Mozambique's government said around 30 people were killed in the attack but Alex Perry, an independent journalist who carried out a five-month investigation into the massacre, counted 1,402 people dead or missing, including 55 Total contractors.
- 'Danger was known' -
The seven British and South African plaintiffs in the case --- three survivors and four relatives of victims -- accuse TotalEnergies, which was still known as Total in 2021, of failing to properly assess the threat to people working on the massive gas project, their lawyer Henri Thulliez told AFP.
"And yet the danger was known. Several villages had already been attacked before the Palma attack, and there was a real jihadist threat," he argued.
Total rival ExxonMobil had pulled out of the project in 2019 over what it saw as the excessive threat from the insurgents who had already displaced hundreds of thousands of people in Cabo Delgado province before the Palma attack.
Total is also accused of failing to assist people in danger for allegedly refusing to supply fuel to a private South African security company that was evacuating people from a lodge by helicopter.

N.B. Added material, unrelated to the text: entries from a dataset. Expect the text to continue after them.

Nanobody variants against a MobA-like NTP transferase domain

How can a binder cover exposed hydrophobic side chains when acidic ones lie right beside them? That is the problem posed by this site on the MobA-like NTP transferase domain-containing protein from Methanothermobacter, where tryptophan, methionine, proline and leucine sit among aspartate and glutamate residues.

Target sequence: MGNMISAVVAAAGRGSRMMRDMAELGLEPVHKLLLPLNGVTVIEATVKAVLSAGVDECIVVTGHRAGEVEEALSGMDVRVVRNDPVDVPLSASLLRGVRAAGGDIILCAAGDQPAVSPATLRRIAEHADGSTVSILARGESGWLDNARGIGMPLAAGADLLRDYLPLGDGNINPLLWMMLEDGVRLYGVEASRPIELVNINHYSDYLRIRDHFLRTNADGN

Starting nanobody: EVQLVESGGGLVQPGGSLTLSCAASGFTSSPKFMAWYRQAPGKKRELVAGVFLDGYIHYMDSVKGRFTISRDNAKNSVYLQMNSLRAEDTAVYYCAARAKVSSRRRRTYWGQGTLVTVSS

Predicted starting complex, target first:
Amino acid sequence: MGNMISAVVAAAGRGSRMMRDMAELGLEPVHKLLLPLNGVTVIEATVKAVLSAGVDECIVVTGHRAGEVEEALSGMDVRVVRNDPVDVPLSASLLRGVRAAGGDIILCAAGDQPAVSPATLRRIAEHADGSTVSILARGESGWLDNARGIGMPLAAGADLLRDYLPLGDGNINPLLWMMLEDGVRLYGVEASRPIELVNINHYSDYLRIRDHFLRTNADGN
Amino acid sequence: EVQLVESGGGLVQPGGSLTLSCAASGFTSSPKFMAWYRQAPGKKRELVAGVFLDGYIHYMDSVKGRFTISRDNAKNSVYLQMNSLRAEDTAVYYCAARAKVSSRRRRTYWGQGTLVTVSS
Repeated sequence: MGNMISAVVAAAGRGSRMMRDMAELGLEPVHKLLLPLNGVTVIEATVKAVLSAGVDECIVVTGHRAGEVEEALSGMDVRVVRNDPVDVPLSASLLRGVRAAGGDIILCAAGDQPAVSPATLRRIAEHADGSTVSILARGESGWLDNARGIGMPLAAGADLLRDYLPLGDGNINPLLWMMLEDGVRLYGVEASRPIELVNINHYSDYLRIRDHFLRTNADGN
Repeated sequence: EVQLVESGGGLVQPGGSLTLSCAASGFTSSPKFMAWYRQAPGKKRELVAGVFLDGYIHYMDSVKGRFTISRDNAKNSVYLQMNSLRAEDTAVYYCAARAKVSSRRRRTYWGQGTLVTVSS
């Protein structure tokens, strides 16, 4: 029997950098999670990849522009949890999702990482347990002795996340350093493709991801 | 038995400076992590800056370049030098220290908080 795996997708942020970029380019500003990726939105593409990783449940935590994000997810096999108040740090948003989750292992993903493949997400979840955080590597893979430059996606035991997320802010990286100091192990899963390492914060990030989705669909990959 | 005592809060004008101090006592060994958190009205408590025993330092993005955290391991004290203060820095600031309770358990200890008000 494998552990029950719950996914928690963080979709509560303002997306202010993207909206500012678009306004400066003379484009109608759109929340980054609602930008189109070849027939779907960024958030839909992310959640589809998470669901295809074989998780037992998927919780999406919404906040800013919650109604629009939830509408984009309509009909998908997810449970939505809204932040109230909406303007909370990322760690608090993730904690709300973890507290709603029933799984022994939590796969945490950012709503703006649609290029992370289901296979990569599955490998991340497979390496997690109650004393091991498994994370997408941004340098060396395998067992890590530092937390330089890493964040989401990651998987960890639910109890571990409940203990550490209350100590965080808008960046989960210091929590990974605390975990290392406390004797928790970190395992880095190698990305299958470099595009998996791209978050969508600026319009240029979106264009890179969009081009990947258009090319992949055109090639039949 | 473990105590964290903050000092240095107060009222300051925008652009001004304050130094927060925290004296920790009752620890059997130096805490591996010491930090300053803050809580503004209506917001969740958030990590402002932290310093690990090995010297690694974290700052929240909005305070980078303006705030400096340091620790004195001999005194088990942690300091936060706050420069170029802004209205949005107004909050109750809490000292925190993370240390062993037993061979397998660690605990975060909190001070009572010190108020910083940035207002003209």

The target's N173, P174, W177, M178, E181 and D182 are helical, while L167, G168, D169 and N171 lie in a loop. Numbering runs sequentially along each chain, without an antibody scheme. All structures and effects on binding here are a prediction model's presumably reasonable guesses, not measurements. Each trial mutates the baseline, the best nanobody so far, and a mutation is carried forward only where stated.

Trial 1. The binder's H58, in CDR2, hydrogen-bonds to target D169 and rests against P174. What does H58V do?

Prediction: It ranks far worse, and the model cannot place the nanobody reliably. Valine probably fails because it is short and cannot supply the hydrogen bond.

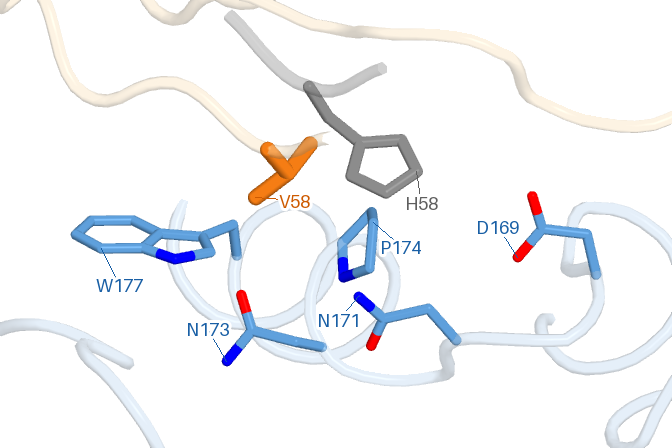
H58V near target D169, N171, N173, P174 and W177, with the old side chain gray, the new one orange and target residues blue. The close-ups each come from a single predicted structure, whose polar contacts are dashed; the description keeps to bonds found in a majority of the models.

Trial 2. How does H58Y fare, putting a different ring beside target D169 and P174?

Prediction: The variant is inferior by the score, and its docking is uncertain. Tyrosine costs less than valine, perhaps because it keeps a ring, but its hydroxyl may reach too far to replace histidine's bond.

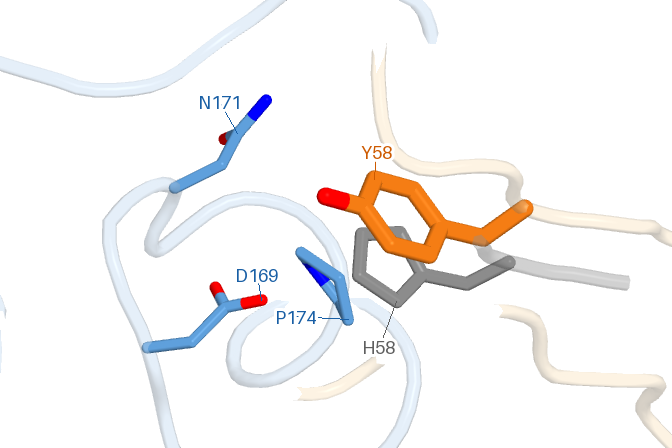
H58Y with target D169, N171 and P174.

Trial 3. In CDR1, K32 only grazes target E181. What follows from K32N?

Responding to questions from Le Monde newspaper TotalEnergies said Tuesday its Mozambican subsidiary had provided "significant" help to civilians caught up in the attack.
It said that when the jihadists struck it made plans to evacuate "all the staff working at the Afungi site" where the gas field is situated, and that its subsidiary had used a ferry to whisk people to safety.
In July 2021, Rwanda and southern African countries deployed troops which helped Mozambique retake control of much of Cabo Delgado.
TotalEnergies CEO Patrick Pouyanne has indicated that he hopes to soon relaunch the Palma project, despite sporadic and low-level jihadist attacks continuing in part of Cabo Delgado.
This is the second criminal complaint against the French gas giant in days.
Last week, four environmental groups launched legal action against the group for "climaticide" over a controversial oil project in Tanzania and Uganda.